Внешне я по-прежнему оставался печальным паяцем, веселил всех вокруг, но иногда вдруг вырывался из груди тяжкий вздох; я стал опасаться, что отныне Такэити будет изобличать все, что бы я ни делал, да еще рассказывать всем направо и налево. При этой мысли на лбу у меня выступала испарина, пустым взглядом безумца я озирался по сторонам. Будь в моих силах — я бы, наверное, караулил Такэити и утром, и днем, и вечером, чтобы не дать ему раскрыть мою тайну. Я крутился вокруг него, пытался внушить ему, что тот прыжок на физкультуре я сделал не нарочно; я старался убедить его, что хочу с ним близко подружиться. Если все мои попытки окончатся безрезультатно, останется только желать его смерти.
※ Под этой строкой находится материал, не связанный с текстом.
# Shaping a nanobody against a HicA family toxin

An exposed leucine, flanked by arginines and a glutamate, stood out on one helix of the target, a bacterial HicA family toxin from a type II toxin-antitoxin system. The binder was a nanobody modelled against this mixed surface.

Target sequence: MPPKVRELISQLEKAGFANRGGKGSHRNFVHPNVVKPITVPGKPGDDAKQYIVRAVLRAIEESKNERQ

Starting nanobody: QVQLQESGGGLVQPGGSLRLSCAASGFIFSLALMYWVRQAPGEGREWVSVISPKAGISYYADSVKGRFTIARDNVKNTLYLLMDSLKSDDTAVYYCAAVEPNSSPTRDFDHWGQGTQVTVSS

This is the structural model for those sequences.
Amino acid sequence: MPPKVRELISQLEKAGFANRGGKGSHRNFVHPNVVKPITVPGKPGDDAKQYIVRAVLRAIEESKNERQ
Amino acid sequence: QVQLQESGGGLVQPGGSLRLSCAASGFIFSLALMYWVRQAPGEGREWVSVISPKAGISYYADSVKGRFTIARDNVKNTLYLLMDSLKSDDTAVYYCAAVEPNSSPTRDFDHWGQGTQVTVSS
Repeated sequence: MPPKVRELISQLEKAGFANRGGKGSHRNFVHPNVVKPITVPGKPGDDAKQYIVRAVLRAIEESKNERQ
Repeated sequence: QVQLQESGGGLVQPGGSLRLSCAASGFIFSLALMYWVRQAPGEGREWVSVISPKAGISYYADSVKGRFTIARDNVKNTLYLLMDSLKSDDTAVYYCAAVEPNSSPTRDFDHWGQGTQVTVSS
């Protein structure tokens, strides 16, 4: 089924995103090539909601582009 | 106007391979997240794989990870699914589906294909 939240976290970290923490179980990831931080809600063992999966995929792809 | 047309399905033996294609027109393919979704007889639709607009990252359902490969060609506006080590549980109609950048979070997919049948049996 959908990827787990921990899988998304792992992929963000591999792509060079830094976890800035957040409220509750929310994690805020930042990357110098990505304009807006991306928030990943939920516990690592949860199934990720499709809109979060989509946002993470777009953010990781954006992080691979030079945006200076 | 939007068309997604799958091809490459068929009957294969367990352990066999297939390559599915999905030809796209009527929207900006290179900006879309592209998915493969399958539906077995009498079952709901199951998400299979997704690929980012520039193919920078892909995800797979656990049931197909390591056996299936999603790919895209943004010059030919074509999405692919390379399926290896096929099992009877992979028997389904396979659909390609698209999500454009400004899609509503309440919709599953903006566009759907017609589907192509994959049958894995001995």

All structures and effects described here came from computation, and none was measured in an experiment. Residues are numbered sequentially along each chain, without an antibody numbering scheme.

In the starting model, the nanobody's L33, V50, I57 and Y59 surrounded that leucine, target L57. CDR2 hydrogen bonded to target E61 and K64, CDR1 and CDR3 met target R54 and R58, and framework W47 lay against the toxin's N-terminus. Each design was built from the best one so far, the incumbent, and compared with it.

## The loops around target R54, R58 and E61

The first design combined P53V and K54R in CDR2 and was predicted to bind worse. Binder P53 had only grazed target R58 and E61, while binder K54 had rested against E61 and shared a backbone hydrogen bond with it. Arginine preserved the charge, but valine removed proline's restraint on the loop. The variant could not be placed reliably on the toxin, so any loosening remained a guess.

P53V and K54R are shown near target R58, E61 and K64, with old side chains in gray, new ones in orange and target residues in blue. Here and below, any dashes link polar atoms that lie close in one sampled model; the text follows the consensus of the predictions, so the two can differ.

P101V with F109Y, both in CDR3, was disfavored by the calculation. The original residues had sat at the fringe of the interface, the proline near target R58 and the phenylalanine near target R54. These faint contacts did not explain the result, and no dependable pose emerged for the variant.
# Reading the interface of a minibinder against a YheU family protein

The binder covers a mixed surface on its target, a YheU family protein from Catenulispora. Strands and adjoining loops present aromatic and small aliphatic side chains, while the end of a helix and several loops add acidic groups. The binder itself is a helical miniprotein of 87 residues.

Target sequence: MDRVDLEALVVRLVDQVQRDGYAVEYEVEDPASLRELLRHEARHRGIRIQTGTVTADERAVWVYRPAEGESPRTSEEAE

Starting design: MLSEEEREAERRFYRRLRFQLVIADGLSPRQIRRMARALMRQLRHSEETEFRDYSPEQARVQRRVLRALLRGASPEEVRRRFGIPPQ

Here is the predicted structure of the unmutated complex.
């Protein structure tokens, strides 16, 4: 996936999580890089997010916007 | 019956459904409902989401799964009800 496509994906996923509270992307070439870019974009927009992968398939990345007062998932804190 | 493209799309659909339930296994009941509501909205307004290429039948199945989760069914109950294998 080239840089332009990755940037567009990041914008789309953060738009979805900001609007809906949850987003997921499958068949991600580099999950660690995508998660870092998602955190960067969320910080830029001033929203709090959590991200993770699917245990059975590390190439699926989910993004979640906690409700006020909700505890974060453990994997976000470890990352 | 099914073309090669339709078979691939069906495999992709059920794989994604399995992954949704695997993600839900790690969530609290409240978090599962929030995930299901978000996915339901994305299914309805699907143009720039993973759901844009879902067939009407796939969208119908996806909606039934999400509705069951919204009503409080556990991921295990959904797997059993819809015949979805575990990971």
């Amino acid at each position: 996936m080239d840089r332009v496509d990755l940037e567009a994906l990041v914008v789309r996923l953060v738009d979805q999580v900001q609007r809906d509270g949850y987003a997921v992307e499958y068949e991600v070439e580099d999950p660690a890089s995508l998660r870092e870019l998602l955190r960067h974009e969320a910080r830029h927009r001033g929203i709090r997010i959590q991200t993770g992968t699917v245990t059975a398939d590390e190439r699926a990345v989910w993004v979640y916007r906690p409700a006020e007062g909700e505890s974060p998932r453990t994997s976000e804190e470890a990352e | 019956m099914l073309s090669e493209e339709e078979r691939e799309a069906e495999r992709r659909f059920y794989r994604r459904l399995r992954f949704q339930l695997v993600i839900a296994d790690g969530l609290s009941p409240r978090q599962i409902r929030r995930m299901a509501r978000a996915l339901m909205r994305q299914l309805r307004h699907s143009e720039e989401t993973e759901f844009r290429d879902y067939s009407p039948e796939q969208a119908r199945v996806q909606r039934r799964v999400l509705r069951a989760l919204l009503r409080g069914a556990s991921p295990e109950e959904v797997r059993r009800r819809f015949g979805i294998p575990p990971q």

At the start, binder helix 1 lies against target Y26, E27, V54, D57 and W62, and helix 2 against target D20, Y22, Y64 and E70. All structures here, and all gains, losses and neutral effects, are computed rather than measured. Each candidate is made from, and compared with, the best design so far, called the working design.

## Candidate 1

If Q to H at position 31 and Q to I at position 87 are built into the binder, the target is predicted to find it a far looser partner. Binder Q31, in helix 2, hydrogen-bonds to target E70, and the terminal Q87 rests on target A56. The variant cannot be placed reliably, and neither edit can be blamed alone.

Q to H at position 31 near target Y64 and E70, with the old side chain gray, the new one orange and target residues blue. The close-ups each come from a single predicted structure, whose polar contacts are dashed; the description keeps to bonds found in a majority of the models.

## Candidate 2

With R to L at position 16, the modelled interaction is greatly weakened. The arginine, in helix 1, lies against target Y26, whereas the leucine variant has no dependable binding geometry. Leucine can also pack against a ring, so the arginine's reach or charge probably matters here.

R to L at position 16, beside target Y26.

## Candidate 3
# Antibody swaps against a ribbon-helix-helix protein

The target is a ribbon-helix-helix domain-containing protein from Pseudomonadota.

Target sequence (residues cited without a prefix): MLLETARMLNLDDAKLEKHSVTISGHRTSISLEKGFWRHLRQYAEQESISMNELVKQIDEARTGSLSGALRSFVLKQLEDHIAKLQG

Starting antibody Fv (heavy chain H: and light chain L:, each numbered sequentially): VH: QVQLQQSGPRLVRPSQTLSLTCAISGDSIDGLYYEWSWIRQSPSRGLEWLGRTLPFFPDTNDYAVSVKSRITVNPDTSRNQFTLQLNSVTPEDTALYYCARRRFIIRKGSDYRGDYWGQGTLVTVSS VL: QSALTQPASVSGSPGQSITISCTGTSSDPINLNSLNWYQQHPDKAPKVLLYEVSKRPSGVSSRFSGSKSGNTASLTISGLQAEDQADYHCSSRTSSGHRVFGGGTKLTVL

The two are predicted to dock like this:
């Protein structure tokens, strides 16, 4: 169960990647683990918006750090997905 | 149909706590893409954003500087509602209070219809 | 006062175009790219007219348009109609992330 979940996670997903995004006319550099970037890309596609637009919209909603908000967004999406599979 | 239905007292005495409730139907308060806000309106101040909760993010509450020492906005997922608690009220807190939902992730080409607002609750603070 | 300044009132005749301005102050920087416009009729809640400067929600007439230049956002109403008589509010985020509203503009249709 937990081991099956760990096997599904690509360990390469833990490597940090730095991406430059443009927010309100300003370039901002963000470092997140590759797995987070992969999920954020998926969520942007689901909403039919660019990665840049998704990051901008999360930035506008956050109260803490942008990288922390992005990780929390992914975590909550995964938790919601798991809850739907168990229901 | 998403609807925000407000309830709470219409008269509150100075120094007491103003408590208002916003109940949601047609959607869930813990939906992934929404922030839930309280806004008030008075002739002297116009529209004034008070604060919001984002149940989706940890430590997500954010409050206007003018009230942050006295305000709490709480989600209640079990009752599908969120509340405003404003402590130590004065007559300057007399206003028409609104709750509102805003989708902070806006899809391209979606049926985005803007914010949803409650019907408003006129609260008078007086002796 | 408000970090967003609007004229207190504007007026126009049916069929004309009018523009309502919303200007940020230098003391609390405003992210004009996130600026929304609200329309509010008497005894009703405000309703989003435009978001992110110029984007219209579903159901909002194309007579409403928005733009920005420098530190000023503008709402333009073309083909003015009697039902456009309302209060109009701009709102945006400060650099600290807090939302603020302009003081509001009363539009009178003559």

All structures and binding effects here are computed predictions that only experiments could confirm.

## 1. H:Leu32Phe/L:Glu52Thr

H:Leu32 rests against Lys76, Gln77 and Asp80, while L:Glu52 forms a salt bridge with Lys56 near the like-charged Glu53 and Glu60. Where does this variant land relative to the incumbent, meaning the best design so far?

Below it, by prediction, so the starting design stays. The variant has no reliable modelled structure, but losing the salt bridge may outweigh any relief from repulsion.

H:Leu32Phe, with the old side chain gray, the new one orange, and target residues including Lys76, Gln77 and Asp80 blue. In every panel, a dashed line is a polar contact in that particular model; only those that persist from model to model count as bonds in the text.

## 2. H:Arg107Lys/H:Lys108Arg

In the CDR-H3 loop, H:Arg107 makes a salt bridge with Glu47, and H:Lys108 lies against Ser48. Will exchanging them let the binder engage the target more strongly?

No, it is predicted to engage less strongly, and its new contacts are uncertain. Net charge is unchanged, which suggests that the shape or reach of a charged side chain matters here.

Вот о чем я неотступно думал. И все же о том, чтобы его убить, я и помыслить не смел. Не раз я мечтал быть убитым, но никогда не замышлял убить кого-нибудь. Да потому хотя бы, что это значило бы осчастливить ненавистного врага.
Дабы как-то приручить Такэити, я однажды, состроив христиански добросердечную физиономию, склонив голову влево на тридцать градусов и обняв его худые плечи, вкрадчивым, елейным голосом стал звать к себе в гости. Проделывать это пришлось не единожды — он всегда отмалчивался, рассеянно глядя на меня. И все же как-то раз после уроков мне удалось затащить его к себе.
Было это, кажется, в начале лета. Полил страшный ливень, и ребята не знали, как возвращаться из гимназии домой. Я же, поскольку жил рядом, собрался бежать, да вдруг у ящиков с обувью заметил уныло сгорбившуюся фигуру Такэити.
— Пошли, у меня есть зонт,— сказал я и потянул оробевшего Такэити за руку. Под проливным дождем мы побежали ко мне, попросили тетушку высушить нашу одежду, и я повел Такэити в свою комнату на втором этаже.
В семье, где я тогда жил, было три человека: тетка — ей перевалило за пятьдесят, ее старшая дочь лет тридцати — высокая болезненная женщина в очках (она когда-то была замужем, но почему-то вернулась к матери; как и все в доме, я называл ее Анессой), и была еще вторая дочь — Сэцуко, низенькая круглолицая девушка, совсем на свою сестру не похожая; она недавно закончила гимназию.
На первом этаже домика находилась лавка, где в небольшом количестве были выставлены для продажи канцелярские и спортивные товары, но основной доход семье давала не эта лавка, а сдававшийся внаем шестиквартирный дом, который до своей смерти успел выстроить покойный дядя.
Такэити остановился в дверях.
— Ухо болит, — говорит он.
— Под дождем побегал, вот и болит. — Я взглянул на его уши. Они жутко гноились, гной чуть ли не капал из ушной раковины.— Ну, это никуда не годится. Конечно, в таком состоянии уши будут болеть! — Я нарочито громко удивился. — Извини, что потащил тебя в такой дождь.
Ласково, почти по-женски попросив прощения, я сходил вниз за ватой и спиртом, потом положил голову Такэити себе на колени и стал промывать ему уши. Тот, кажется, не почувствовал никакой фальши.
— А тебя, наверное, бабы обожать будут, — не поднимая головы с моих колен, преподнес он мне дурацкий комплимент.
Такэити, конечно же, не осознавал, каким дьявольски страшным было его пророчество, в верности которого мне пришлось убеждаться не раз много лет спустя. «Обожать.. Быть обожаемым...» До чего же пошлые слова, что-то в них легковесное, самодовольное даже; стоит в любой торжественной ситуации прозвучать этим словам — и на глазах рушится величественный храм, наступает полная безучастность; а вот если выразиться по-другому — не «бремя обожания», а, скажем, «беспокойство от любви»,— то величественный храм останется непоколебленным. Странно, но я так чувствую.